だけど、その違和感は決して居心地の悪い物ではなかったんだ。
「しかしながら、茉穂君が士族の誇りを重んじる人で良かったよ。茉穂君のような人がもっと大勢いたなら、士族の未来も明るいのだけどね。」
「そんな…おだてないでよ、養宜君。幾ら何でも、剣術指南所の跡取り息子である養宜君には敵わないって…あっ!?」
口元を袖で隠しながら笑った次の瞬間、私はあの心地良い違和感の正体に思い至ったの。
そう言えば私、ほんの少し前までは苗字で呼び合っていたよね。
だけど、今は…
「君の方も名前で呼んでくれたんだね、茉穂君。もう他人行儀な真似は、止そうじゃないか。」
「う、うん…そうだね、養宜君…」
そして私が心地良さを感じていたのは、同じ士族である男子学生に好感を抱いており、今よりも距離を縮めたいと無意識下で望んでいたからなんだ。

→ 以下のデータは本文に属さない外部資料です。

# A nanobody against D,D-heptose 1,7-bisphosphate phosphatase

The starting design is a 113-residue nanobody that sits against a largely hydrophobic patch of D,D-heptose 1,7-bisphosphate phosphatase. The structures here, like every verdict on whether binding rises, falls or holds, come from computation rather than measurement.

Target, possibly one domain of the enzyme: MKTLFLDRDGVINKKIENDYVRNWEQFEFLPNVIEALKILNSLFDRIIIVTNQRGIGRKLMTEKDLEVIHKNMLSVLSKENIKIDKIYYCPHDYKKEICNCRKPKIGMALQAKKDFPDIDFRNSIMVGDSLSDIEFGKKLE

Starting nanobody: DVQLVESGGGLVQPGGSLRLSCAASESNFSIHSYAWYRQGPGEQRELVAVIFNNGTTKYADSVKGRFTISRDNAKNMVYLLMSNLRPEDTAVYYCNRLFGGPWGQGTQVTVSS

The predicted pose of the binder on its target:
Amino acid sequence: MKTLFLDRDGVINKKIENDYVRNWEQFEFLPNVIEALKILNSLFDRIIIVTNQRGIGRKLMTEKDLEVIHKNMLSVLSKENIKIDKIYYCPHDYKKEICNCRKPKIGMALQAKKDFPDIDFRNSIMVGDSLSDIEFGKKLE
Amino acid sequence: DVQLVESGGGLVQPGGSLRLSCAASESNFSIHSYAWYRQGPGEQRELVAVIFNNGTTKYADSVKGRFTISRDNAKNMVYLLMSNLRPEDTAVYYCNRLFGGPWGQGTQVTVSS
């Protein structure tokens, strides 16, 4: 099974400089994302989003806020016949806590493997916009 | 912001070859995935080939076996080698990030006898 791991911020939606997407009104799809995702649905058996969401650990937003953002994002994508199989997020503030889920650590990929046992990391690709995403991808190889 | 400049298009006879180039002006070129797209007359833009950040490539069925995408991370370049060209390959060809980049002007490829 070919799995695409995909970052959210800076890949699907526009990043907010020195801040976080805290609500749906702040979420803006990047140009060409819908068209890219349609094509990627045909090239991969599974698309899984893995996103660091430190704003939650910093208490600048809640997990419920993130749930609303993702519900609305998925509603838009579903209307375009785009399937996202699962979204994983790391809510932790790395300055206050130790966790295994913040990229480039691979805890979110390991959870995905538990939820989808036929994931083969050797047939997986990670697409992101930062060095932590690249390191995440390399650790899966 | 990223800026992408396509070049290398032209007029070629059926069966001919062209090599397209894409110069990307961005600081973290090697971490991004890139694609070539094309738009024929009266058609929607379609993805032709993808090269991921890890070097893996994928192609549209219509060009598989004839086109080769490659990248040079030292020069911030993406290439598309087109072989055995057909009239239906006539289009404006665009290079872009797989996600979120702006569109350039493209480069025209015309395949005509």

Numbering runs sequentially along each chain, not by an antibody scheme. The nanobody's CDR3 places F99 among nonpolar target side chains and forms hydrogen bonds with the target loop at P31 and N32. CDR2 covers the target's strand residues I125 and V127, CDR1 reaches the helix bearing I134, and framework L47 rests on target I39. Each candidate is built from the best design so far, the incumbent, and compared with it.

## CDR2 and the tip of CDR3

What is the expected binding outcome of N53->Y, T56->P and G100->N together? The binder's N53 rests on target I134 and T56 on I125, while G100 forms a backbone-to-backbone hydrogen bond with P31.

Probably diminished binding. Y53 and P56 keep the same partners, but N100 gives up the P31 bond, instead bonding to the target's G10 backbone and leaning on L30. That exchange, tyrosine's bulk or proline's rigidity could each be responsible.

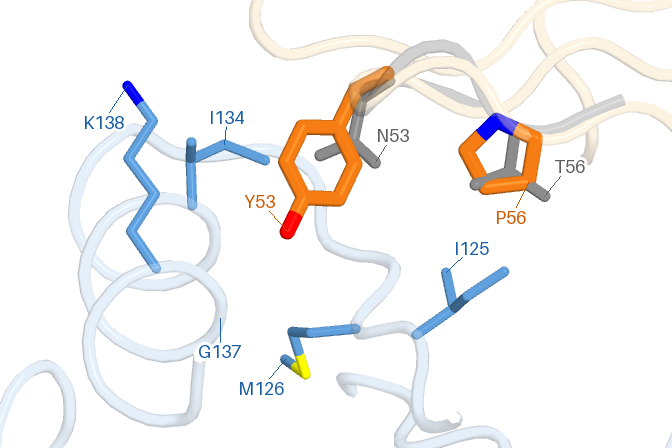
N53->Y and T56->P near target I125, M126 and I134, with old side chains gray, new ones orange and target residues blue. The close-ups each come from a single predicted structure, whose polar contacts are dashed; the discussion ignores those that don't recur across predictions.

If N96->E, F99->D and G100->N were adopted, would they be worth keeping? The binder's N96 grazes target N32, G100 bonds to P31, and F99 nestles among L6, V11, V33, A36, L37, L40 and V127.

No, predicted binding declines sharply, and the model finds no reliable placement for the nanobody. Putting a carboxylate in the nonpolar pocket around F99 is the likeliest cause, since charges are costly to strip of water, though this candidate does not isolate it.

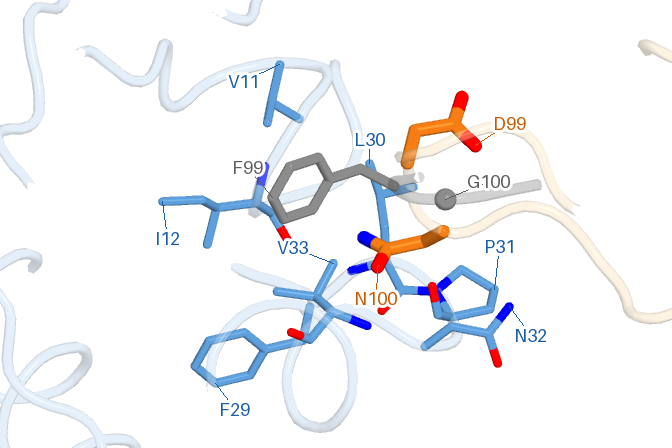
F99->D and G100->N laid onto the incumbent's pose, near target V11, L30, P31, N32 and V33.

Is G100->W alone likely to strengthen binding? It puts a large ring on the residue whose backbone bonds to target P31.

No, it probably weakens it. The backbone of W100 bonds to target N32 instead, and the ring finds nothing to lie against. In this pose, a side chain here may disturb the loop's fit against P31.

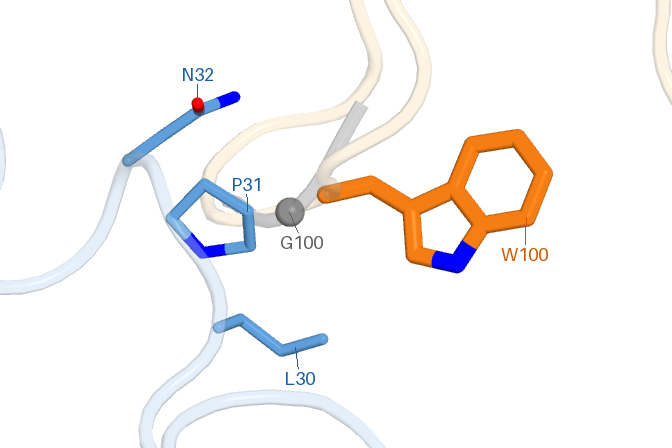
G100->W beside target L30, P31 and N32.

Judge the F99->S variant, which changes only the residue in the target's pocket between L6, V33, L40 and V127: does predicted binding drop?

それに気付いてしまった瞬間、養宜君に対する敬意と親愛の念が一層に深まった気がしたの。
「ねえ、養宜君?私、薙刀も本格的に習ってみたいんだけど…」
「それは良い心掛けだよ、茉穂君。君は筋が良いから、鍛錬次第では免許皆伝も夢ではないはずだよ。」
流鏑馬会場への道すがらで雑談に興ずる私は、ファーストネームで呼び合う事の心地良さを改めて実感したの。
周囲の人から愚直と捉えられても続けた二本差しが、私と養宜君の二人を引き合わせてくれた。
そう考えると、士族の家系に生まれた事が改めて喜ばしく感じられたんだ。
私や養宜君の次の世代が、士族である事に誇りと喜びを感じられるよう、しっかりと生きていきたい所だよ。